━━━ Recorded data ━━━

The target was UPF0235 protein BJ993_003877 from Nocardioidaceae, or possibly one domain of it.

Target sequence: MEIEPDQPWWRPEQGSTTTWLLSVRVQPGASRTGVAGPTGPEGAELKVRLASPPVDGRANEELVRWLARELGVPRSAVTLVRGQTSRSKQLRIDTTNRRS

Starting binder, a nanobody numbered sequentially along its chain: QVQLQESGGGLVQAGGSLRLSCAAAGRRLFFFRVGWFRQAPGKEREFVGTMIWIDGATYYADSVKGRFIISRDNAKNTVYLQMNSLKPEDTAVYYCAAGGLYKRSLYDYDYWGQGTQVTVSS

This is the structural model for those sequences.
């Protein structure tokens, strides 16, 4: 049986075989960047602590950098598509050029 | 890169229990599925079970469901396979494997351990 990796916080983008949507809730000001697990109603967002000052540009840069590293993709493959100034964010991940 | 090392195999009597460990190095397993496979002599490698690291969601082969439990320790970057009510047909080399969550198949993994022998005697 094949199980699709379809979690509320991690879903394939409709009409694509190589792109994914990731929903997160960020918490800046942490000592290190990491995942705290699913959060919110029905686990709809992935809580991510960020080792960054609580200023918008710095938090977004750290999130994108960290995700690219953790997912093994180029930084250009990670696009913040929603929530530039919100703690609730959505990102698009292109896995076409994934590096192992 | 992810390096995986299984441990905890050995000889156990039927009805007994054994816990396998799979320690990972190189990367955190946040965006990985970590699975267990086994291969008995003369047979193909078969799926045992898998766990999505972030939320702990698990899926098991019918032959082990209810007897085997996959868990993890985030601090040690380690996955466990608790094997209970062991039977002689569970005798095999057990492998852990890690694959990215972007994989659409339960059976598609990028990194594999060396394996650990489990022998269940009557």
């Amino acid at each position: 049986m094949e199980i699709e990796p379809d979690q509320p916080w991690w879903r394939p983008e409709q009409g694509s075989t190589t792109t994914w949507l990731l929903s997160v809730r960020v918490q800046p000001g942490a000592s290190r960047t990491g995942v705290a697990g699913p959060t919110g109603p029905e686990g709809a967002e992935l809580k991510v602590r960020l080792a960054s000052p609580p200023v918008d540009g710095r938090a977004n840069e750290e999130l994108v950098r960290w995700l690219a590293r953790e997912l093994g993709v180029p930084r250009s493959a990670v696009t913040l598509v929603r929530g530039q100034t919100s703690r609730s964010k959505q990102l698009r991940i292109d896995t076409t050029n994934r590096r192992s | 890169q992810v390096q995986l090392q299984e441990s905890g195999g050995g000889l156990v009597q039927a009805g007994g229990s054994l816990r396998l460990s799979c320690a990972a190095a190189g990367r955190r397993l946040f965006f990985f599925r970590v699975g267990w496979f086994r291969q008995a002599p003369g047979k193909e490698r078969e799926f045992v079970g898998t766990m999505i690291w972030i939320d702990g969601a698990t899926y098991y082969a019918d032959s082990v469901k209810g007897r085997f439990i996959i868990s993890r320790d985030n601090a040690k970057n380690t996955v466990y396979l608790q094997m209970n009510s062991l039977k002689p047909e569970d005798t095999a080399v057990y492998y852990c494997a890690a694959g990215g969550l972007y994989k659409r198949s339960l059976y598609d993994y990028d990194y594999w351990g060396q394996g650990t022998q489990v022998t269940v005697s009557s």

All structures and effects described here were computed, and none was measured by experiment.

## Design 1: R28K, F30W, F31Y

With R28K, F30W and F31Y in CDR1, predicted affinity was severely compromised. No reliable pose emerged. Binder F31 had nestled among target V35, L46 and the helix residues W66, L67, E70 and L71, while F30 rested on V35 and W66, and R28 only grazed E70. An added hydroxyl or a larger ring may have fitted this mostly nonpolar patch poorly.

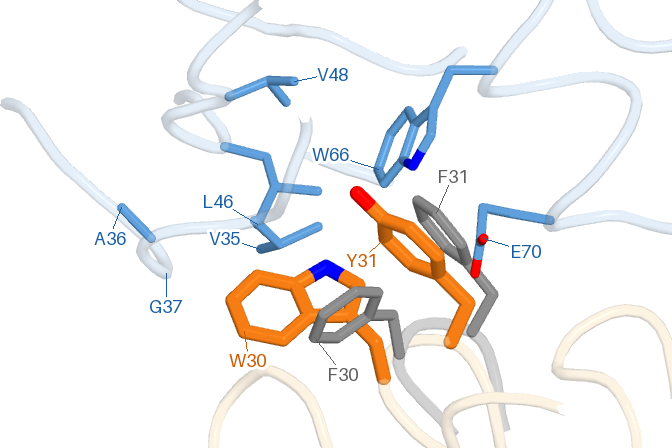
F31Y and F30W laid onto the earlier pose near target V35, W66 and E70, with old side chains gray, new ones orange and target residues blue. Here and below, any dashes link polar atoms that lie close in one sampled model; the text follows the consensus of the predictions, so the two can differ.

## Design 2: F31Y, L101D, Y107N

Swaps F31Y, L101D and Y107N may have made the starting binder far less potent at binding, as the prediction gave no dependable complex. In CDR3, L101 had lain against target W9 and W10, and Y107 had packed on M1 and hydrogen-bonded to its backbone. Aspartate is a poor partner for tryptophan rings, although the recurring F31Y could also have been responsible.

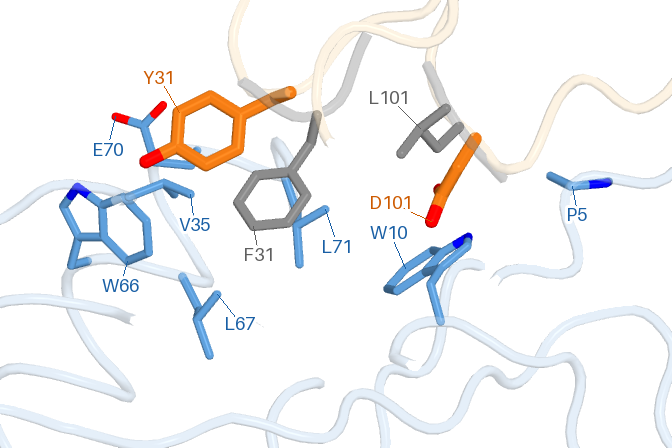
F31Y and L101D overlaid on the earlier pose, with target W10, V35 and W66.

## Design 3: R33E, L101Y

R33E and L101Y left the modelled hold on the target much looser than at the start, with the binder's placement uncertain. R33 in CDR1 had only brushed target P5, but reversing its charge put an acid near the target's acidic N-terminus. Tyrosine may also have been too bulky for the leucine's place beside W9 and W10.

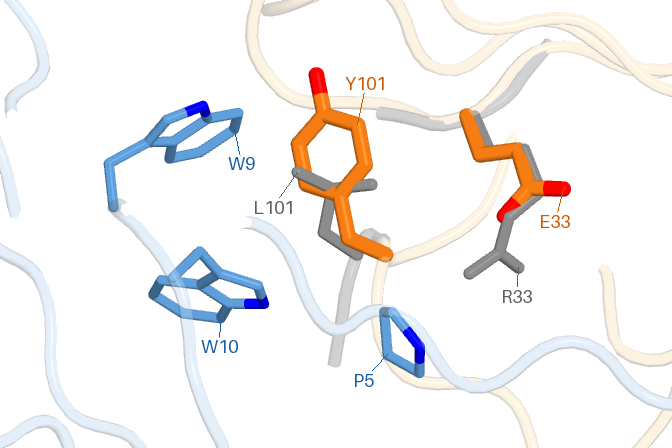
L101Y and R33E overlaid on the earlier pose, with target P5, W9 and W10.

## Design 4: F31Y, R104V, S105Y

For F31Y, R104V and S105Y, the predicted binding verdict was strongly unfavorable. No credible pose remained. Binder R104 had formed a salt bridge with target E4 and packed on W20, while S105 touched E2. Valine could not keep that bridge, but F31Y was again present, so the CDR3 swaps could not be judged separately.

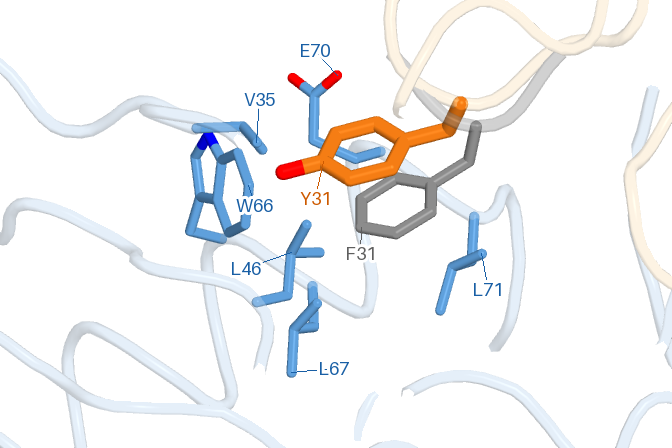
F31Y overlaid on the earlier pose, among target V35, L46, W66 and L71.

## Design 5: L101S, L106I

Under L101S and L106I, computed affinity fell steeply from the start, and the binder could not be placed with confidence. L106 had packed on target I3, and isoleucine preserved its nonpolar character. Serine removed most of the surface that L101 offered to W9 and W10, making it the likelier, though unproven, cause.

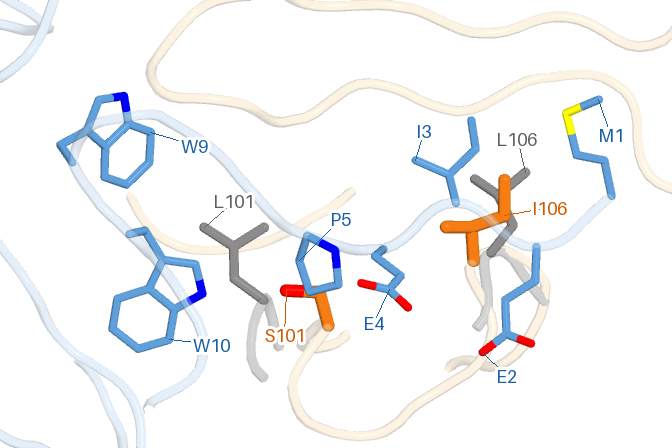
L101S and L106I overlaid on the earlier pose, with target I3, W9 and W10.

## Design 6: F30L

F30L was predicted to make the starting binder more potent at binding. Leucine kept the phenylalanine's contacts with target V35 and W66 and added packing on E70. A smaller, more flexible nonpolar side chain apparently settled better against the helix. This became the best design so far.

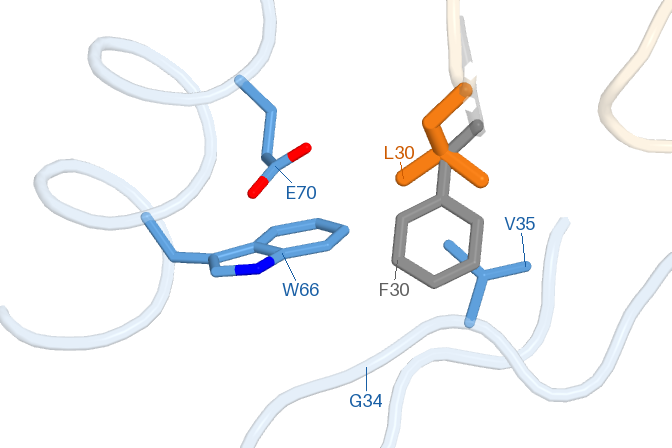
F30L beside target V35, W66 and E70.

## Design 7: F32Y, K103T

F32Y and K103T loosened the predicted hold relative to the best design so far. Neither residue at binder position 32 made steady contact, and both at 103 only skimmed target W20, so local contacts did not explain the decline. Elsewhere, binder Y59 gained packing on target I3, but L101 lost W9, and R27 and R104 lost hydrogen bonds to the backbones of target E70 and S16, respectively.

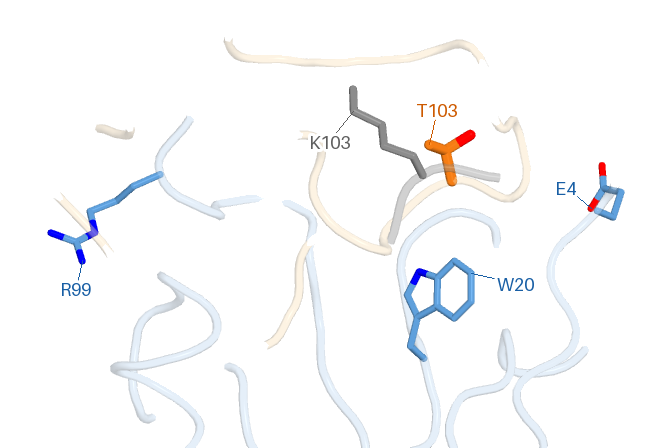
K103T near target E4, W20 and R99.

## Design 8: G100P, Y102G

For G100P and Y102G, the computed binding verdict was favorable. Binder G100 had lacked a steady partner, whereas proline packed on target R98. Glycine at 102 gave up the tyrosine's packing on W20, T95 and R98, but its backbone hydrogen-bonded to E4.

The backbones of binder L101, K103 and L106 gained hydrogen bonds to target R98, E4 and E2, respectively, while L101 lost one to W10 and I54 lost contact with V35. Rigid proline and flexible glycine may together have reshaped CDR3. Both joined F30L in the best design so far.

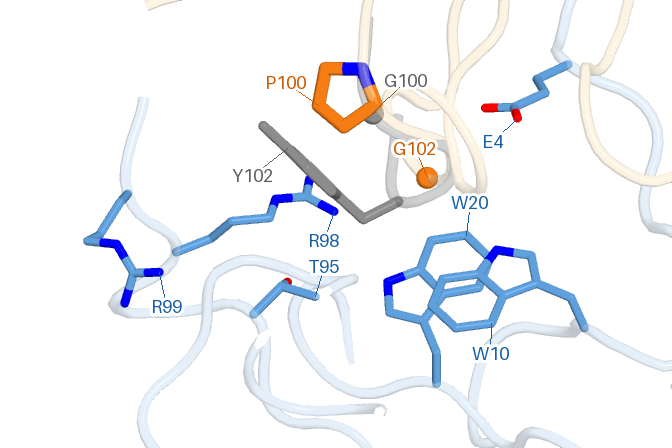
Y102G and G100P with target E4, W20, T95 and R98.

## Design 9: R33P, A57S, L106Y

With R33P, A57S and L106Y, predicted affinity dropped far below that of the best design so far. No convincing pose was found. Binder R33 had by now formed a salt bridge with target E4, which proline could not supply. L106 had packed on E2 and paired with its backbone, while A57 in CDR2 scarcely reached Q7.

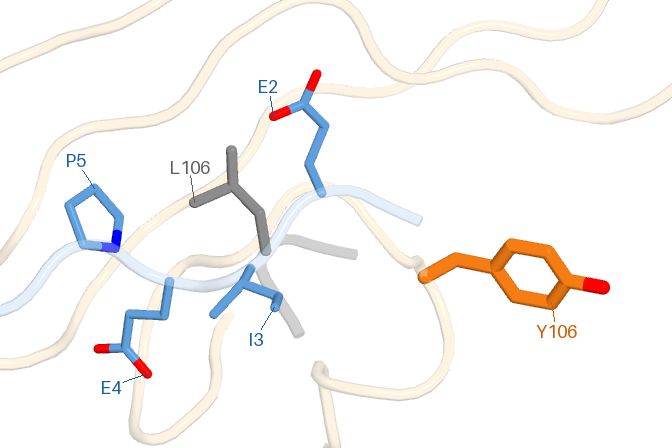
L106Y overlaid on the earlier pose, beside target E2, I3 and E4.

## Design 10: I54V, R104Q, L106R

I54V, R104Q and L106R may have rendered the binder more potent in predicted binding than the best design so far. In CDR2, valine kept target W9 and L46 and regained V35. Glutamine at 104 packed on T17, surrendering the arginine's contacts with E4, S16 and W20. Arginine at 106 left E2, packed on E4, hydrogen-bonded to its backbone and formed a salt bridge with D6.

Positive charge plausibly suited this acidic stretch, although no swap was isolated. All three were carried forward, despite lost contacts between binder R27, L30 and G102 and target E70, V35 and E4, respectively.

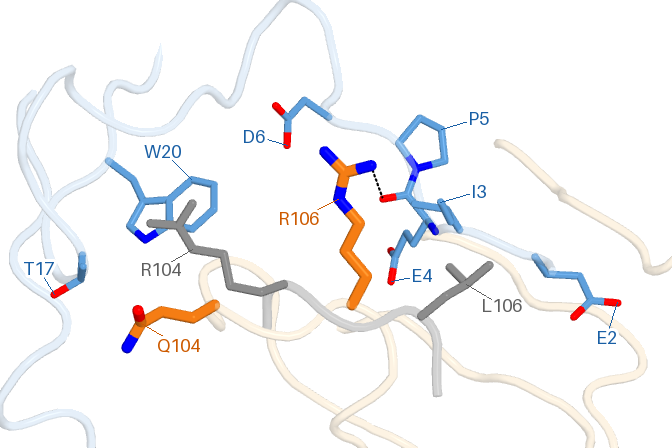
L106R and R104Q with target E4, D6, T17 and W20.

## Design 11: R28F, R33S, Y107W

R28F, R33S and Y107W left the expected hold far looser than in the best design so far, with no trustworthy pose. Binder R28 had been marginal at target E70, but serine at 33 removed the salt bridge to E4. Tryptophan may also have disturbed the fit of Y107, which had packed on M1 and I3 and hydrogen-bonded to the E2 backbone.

━━━

How many of the lines above hold the word "helix"? Answer with only the number.

## Task answer
2